Furthermore, if the graphics chip draws one line every 228 cycles then they can interleave by doing 228 cycles of work on the CPU (with a running error count to deal with not necessarily being able to stop exactly at 228), then drawing one more line of the display.
That sort of emulator is not cycle accurate. All changes the processor made within 228 cycles are seemingly batched up and performed instantaneously, immediately before the graphics chip managed to draw any of the line.
The densest scheme for cycle accuracy, in an example two-chip machine, is: run the CPU for one cycle. Then run the graphics chip for one cycle. Then repeat. Both components need to be written to be able to run a cycle at a time, and your computer's real CPU is going to do a lot of jumping around and cache thrashing.

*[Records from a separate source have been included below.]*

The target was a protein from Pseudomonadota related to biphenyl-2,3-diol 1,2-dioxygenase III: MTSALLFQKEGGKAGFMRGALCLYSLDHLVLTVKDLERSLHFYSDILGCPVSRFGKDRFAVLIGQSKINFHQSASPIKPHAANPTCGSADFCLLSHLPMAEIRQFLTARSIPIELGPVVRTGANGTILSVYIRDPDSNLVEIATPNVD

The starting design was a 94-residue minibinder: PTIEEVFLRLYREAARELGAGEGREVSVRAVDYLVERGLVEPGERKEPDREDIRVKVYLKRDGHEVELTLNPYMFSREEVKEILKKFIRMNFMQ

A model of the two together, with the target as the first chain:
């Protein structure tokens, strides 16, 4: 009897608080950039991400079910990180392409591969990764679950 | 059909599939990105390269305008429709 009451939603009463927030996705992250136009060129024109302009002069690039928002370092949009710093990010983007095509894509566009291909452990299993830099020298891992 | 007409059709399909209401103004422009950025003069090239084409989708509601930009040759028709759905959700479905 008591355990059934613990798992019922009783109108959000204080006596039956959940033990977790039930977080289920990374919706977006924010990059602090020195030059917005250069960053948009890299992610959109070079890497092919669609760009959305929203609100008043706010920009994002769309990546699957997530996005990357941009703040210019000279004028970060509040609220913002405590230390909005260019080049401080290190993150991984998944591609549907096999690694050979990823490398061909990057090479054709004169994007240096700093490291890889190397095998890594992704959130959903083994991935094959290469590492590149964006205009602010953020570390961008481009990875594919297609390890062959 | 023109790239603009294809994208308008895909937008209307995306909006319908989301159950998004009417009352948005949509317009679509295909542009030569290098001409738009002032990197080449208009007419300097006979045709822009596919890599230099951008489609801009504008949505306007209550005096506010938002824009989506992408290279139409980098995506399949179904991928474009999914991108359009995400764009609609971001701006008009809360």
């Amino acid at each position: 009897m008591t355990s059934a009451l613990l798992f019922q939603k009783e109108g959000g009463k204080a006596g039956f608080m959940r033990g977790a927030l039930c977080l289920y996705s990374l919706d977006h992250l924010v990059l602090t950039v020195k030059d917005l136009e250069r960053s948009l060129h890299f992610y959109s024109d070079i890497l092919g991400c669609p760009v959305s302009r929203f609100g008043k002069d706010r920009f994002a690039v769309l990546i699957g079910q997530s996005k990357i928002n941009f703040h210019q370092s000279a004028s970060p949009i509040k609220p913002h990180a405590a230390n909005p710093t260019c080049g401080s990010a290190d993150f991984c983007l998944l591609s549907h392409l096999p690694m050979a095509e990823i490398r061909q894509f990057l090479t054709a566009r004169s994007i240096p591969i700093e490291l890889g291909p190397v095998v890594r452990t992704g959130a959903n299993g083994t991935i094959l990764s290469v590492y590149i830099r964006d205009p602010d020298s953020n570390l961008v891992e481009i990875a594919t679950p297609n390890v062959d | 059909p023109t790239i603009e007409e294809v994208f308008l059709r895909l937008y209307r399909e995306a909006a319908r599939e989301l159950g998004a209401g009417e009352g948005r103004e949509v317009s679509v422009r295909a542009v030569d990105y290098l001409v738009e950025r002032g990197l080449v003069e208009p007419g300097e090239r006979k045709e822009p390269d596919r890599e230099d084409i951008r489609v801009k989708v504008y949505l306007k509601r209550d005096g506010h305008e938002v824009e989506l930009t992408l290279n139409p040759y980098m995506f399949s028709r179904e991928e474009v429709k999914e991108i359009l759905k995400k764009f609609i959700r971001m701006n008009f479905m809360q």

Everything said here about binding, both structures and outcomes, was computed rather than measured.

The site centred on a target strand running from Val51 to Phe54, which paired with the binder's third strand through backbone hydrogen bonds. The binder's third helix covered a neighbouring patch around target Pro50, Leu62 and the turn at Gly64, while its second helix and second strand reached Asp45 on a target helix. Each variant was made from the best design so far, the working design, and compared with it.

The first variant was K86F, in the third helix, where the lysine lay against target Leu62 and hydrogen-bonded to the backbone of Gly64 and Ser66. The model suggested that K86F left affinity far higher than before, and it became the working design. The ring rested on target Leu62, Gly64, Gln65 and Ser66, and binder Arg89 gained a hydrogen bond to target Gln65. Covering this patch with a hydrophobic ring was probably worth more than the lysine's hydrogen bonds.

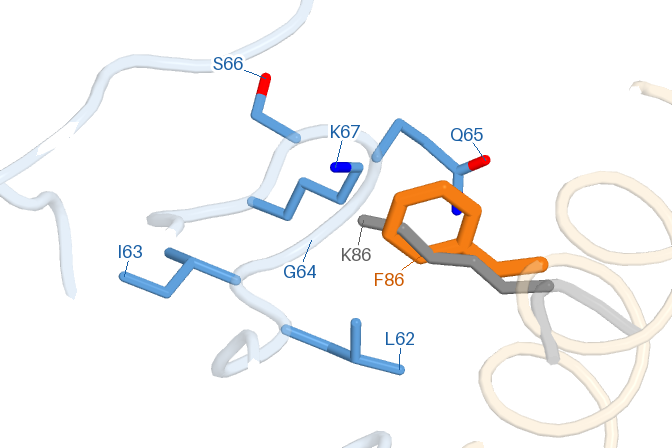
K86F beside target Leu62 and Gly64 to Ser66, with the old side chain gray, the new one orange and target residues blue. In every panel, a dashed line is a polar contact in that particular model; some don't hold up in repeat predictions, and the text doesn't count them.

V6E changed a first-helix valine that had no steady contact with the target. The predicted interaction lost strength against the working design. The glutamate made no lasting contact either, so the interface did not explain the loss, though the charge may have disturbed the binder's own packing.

An obvious improvement occurs for one-directional signalling — e.g. where a CPU may send commands to something like a sound chip, but doesn't receive anything back. Just keep a log of the signals, and then compute their effect later, or even asynchronously. It's producer-consumer, possibly cooperatively scheduled.

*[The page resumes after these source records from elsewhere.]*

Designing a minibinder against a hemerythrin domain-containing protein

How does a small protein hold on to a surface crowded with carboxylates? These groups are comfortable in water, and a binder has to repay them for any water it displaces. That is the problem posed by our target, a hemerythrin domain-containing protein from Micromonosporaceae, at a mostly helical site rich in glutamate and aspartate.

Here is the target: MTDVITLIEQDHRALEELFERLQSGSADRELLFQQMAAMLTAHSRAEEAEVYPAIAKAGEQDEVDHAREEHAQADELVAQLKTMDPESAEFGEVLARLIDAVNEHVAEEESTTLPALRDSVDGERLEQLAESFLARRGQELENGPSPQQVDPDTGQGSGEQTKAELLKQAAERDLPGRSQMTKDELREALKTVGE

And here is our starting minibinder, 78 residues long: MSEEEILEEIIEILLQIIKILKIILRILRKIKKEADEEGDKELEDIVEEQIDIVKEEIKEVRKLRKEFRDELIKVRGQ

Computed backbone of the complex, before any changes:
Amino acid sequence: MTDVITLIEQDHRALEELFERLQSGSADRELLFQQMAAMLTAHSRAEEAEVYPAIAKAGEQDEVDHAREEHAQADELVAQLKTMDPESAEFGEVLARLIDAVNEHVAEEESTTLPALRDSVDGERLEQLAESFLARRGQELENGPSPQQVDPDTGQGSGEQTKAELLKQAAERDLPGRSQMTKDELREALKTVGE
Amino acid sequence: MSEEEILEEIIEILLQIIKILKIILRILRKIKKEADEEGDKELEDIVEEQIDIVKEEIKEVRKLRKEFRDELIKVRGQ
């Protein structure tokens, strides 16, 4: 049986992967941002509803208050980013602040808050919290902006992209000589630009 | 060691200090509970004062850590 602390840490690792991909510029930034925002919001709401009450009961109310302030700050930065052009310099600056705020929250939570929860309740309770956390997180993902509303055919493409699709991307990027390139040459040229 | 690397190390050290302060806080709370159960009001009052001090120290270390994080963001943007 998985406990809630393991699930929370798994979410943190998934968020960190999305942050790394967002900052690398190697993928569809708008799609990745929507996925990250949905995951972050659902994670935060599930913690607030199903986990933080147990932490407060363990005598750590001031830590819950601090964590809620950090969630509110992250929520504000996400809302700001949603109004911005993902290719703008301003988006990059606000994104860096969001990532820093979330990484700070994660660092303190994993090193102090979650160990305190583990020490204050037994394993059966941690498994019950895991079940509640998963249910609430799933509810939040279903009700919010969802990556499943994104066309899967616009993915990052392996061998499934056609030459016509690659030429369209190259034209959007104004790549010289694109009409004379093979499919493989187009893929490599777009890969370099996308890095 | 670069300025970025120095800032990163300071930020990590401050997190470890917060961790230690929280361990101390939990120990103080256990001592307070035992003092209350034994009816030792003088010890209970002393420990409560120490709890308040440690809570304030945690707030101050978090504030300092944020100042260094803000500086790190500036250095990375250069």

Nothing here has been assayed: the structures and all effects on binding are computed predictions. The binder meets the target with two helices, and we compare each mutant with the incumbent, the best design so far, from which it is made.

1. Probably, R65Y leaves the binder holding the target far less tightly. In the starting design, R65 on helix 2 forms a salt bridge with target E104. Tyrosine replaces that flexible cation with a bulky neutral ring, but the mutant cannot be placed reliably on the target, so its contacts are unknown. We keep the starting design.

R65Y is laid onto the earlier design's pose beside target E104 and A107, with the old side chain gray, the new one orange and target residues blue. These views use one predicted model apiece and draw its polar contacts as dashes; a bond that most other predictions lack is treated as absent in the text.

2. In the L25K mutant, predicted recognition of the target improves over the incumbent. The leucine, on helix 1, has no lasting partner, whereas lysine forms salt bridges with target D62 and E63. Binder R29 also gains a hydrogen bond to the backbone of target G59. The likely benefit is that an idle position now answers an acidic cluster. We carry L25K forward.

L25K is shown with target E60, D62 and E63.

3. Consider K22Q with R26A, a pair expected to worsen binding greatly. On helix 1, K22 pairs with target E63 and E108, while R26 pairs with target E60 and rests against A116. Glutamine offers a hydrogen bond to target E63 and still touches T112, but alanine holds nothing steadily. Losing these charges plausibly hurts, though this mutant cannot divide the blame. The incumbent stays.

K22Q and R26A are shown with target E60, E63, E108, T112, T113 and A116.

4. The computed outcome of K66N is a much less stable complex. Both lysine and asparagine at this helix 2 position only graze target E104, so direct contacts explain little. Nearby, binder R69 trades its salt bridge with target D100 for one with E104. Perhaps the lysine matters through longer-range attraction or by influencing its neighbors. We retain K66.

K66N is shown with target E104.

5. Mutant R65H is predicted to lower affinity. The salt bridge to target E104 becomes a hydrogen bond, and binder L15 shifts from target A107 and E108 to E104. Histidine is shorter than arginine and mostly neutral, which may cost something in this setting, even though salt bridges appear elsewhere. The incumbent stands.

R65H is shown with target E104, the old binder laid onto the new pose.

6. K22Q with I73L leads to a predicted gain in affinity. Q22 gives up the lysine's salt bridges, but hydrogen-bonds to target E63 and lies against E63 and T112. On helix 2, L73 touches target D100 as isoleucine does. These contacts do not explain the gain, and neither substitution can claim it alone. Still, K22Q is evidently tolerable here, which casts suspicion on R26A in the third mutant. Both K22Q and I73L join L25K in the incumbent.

A related approach is not explicitly to keep a log, but just to write the dependency to be able to run for N cycles, allowing it to assume constant machine state throughout. E.g. suppose graphics are always drawn from the address range 0x4000–0x8000. Then keep a count of cycles since you last let the graphics processor run. Any time the CPU writes to the graphics range, run the graphics output for that number of cycles and zero the count. Then write the value and continue. You'll do better than lockstep cycle-by-cycle.
As to capturing quirks, that's usually just a matter of understanding the way in which the hardware operates. E.g. the Atari 2600 is very close in ideology to the discrete hardware that it replaced — there are no centralised counters, because propagating a number is a heavyweight operation, there are lots of individual local counters with a common clock and the ability to reset each other. You can't tell a sprite to appear at x=23 because the thing that draws the sprites never knows what the current x is. It just knows that it will receive 160 clocks per line (umm, simplified a little, but let me have it) so whatever it does, it must repeat every 160 cycles. And you can programmatically tell it to reset. It will always trigger sprite output when it overflows. So you can place sprites by telling it to reset at an appropriate moment.
If you model it as a bunch of distinct counters, you'll get much of the correct behaviour for free. If you try to get away with storing the x at which a sprite should appear, and correlating that with a global clock then you've attempted to change the problem and you'll probably end up getting it wrong.